**WHAT YOU SHOULD DO:** So that the copy matches the original, write out every entry exactly.

START DATA SHOWN

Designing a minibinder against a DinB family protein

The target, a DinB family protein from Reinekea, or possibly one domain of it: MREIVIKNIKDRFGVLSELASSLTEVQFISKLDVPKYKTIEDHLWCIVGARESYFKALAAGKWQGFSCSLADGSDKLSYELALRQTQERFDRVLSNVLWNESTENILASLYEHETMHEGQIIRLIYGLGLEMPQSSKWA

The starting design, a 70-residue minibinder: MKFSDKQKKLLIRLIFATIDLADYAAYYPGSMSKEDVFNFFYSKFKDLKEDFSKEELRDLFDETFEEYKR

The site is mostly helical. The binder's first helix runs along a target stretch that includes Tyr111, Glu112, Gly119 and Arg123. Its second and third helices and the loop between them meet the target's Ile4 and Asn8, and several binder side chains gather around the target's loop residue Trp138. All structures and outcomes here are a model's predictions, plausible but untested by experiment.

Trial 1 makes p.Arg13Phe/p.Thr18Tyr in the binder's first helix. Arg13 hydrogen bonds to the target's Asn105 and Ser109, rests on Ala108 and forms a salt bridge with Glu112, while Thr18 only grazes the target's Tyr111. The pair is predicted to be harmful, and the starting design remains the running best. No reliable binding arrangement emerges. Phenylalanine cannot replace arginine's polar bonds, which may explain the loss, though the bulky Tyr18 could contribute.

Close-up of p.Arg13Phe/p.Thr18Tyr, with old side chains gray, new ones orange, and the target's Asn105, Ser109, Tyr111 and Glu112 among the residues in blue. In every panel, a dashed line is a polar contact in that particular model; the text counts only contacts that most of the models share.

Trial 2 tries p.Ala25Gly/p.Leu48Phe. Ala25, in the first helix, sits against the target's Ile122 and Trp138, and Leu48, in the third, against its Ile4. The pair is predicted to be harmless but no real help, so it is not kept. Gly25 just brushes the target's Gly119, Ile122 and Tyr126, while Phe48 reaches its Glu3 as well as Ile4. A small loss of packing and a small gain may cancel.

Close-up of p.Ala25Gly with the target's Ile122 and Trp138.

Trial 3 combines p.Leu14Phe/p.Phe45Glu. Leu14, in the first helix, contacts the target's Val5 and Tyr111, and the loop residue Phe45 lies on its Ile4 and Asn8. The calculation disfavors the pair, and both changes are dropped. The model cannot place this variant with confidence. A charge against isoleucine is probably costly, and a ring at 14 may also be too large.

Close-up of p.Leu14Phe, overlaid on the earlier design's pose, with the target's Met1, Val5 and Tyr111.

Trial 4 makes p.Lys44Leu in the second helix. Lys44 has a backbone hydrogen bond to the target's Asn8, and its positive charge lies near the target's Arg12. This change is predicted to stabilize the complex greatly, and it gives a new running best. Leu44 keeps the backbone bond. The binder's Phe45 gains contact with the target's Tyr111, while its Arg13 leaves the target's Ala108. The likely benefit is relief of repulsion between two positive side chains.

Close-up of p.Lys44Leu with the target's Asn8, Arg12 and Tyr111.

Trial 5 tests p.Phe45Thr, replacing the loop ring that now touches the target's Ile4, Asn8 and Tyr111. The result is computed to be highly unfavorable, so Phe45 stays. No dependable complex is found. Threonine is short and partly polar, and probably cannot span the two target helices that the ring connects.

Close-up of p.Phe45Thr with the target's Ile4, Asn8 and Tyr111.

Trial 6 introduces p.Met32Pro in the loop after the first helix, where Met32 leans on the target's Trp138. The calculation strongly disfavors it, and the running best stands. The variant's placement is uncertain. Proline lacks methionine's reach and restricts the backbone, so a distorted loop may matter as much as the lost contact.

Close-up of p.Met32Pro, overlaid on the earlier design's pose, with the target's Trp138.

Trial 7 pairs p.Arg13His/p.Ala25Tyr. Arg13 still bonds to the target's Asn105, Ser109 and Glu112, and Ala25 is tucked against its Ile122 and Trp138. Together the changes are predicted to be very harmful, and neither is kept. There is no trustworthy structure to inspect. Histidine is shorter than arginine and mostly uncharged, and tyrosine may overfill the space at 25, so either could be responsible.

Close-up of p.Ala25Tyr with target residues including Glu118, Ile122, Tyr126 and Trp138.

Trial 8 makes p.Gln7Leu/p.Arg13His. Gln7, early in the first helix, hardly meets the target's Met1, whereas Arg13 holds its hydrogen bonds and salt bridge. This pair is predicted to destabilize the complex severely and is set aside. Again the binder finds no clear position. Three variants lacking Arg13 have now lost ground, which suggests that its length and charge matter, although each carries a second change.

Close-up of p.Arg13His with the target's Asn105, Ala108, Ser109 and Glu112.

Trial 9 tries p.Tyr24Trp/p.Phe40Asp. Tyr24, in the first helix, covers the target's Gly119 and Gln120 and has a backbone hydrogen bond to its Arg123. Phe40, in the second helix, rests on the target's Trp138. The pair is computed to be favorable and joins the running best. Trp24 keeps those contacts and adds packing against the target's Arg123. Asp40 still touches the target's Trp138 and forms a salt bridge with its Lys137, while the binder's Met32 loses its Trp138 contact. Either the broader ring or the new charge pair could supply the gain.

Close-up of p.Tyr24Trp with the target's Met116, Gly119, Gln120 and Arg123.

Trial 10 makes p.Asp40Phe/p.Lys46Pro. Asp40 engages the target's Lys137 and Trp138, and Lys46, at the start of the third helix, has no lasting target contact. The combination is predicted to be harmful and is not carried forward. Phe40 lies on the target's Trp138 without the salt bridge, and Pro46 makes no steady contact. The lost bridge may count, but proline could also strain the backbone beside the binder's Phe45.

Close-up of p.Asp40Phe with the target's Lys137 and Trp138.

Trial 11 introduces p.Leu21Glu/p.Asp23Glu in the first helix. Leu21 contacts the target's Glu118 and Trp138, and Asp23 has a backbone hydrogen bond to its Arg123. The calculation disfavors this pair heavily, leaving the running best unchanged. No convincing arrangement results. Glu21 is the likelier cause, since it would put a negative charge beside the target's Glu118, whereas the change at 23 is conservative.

END DATA SHOWN

**OUTPUT OF THE TASK:**
Designing a minibinder against a DinB family protein

The target, a DinB family protein from Reinekea, or possibly one domain of it: MREIVIKNIKDRFGVLSELASSLTEVQFISKLDVPKYKTIEDHLWCIVGARESYFKALAAGKWQGFSCSLADGSDKLSYELALRQTQERFDRVLSNVLWNESTENILASLYEHETMHEGQIIRLIYGLGLEMPQSSKWA

The starting design, a 70-residue minibinder: MKFSDKQKKLLIRLIFATIDLADYAAYYPGSMSKEDVFNFFYSKFKDLKEDFSKEELRDLFDETFEEYKR

The site is mostly helical. The binder's first helix runs along a target stretch that includes Tyr111, Glu112, Gly119 and Arg123. Its second and third helices and the loop between them meet the target's Ile4 and Asn8, and several binder side chains gather around the target's loop residue Trp138. All structures and outcomes here are a model's predictions, plausible but untested by experiment.

Trial 1 makes p.Arg13Phe/p.Thr18Tyr in the binder's first helix. Arg13 hydrogen bonds to the target's Asn105 and Ser109, rests on Ala108 and forms a salt bridge with Glu112, while Thr18 only grazes the target's Tyr111. The pair is predicted to be harmful, and the starting design remains the running best. No reliable binding arrangement emerges. Phenylalanine cannot replace arginine's polar bonds, which may explain the loss, though the bulky Tyr18 could contribute.

Close-up of p.Arg13Phe/p.Thr18Tyr, with old side chains gray, new ones orange, and the target's Asn105, Ser109, Tyr111 and Glu112 among the residues in blue. In every panel, a dashed line is a polar contact in that particular model; the text counts only contacts that most of the models share.

Trial 2 tries p.Ala25Gly/p.Leu48Phe. Ala25, in the first helix, sits against the target's Ile122 and Trp138, and Leu48, in the third, against its Ile4. The pair is predicted to be harmless but no real help, so it is not kept. Gly25 just brushes the target's Gly119, Ile122 and Tyr126, while Phe48 reaches its Glu3 as well as Ile4. A small loss of packing and a small gain may cancel.

Close-up of p.Ala25Gly with the target's Ile122 and Trp138.

Trial 3 combines p.Leu14Phe/p.Phe45Glu. Leu14, in the first helix, contacts the target's Val5 and Tyr111, and the loop residue Phe45 lies on its Ile4 and Asn8. The calculation disfavors the pair, and both changes are dropped. The model cannot place this variant with confidence. A charge against isoleucine is probably costly, and a ring at 14 may also be too large.

Close-up of p.Leu14Phe, overlaid on the earlier design's pose, with the target's Met1, Val5 and Tyr111.

Trial 4 makes p.Lys44Leu in the second helix. Lys44 has a backbone hydrogen bond to the target's Asn8, and its positive charge lies near the target's Arg12. This change is predicted to stabilize the complex greatly, and it gives a new running best. Leu44 keeps the backbone bond. The binder's Phe45 gains contact with the target's Tyr111, while its Arg13 leaves the target's Ala108. The likely benefit is relief of repulsion between two positive side chains.

Close-up of p.Lys44Leu with the target's Asn8, Arg12 and Tyr111.

Trial 5 tests p.Phe45Thr, replacing the loop ring that now touches the target's Ile4, Asn8 and Tyr111. The result is computed to be highly unfavorable, so Phe45 stays. No dependable complex is found. Threonine is short and partly polar, and probably cannot span the two target helices that the ring connects.

Close-up of p.Phe45Thr with the target's Ile4, Asn8 and Tyr111.

Trial 6 introduces p.Met32Pro in the loop after the first helix, where Met32 leans on the target's Trp138. The calculation strongly disfavors it, and the running best stands. The variant's placement is uncertain. Proline lacks methionine's reach and restricts the backbone, so a distorted loop may matter as much as the lost contact.

Close-up of p.Met32Pro, overlaid on the earlier design's pose, with the target's Trp138.

Trial 7 pairs p.Arg13His/p.Ala25Tyr. Arg13 still bonds to the target's Asn105, Ser109 and Glu112, and Ala25 is tucked against its Ile122 and Trp138. Together the changes are predicted to be very harmful, and neither is kept. There is no trustworthy structure to inspect. Histidine is shorter than arginine and mostly uncharged, and tyrosine may overfill the space at 25, so either could be responsible.

Close-up of p.Ala25Tyr with target residues including Glu118, Ile122, Tyr126 and Trp138.

Trial 8 makes p.Gln7Leu/p.Arg13His. Gln7, early in the first helix, hardly meets the target's Met1, whereas Arg13 holds its hydrogen bonds and salt bridge. This pair is predicted to destabilize the complex severely and is set aside. Again the binder finds no clear position. Three variants lacking Arg13 have now lost ground, which suggests that its length and charge matter, although each carries a second change.

Close-up of p.Arg13His with the target's Asn105, Ala108, Ser109 and Glu112.

Trial 9 tries p.Tyr24Trp/p.Phe40Asp. Tyr24, in the first helix, covers the target's Gly119 and Gln120 and has a backbone hydrogen bond to its Arg123. Phe40, in the second helix, rests on the target's Trp138. The pair is computed to be favorable and joins the running best. Trp24 keeps those contacts and adds packing against the target's Arg123. Asp40 still touches the target's Trp138 and forms a salt bridge with its Lys137, while the binder's Met32 loses its Trp138 contact. Either the broader ring or the new charge pair could supply the gain.

Close-up of p.Tyr24Trp with the target's Met116, Gly119, Gln120 and Arg123.

Trial 10 makes p.Asp40Phe/p.Lys46Pro. Asp40 engages the target's Lys137 and Trp138, and Lys46, at the start of the third helix, has no lasting target contact. The combination is predicted to be harmful and is not carried forward. Phe40 lies on the target's Trp138 without the salt bridge, and Pro46 makes no steady contact. The lost bridge may count, but proline could also strain the backbone beside the binder's Phe45.

Close-up of p.Asp40Phe with the target's Lys137 and Trp138.

Trial 11 introduces p.Leu21Glu/p.Asp23Glu in the first helix. Leu21 contacts the target's Glu118 and Trp138, and Asp23 has a backbone hydrogen bond to its Arg123. The calculation disfavors this pair heavily, leaving the running best unchanged. No convincing arrangement results. Glu21 is the likelier cause, since it would put a negative charge beside the target's Glu118, whereas the change at 23 is conservative.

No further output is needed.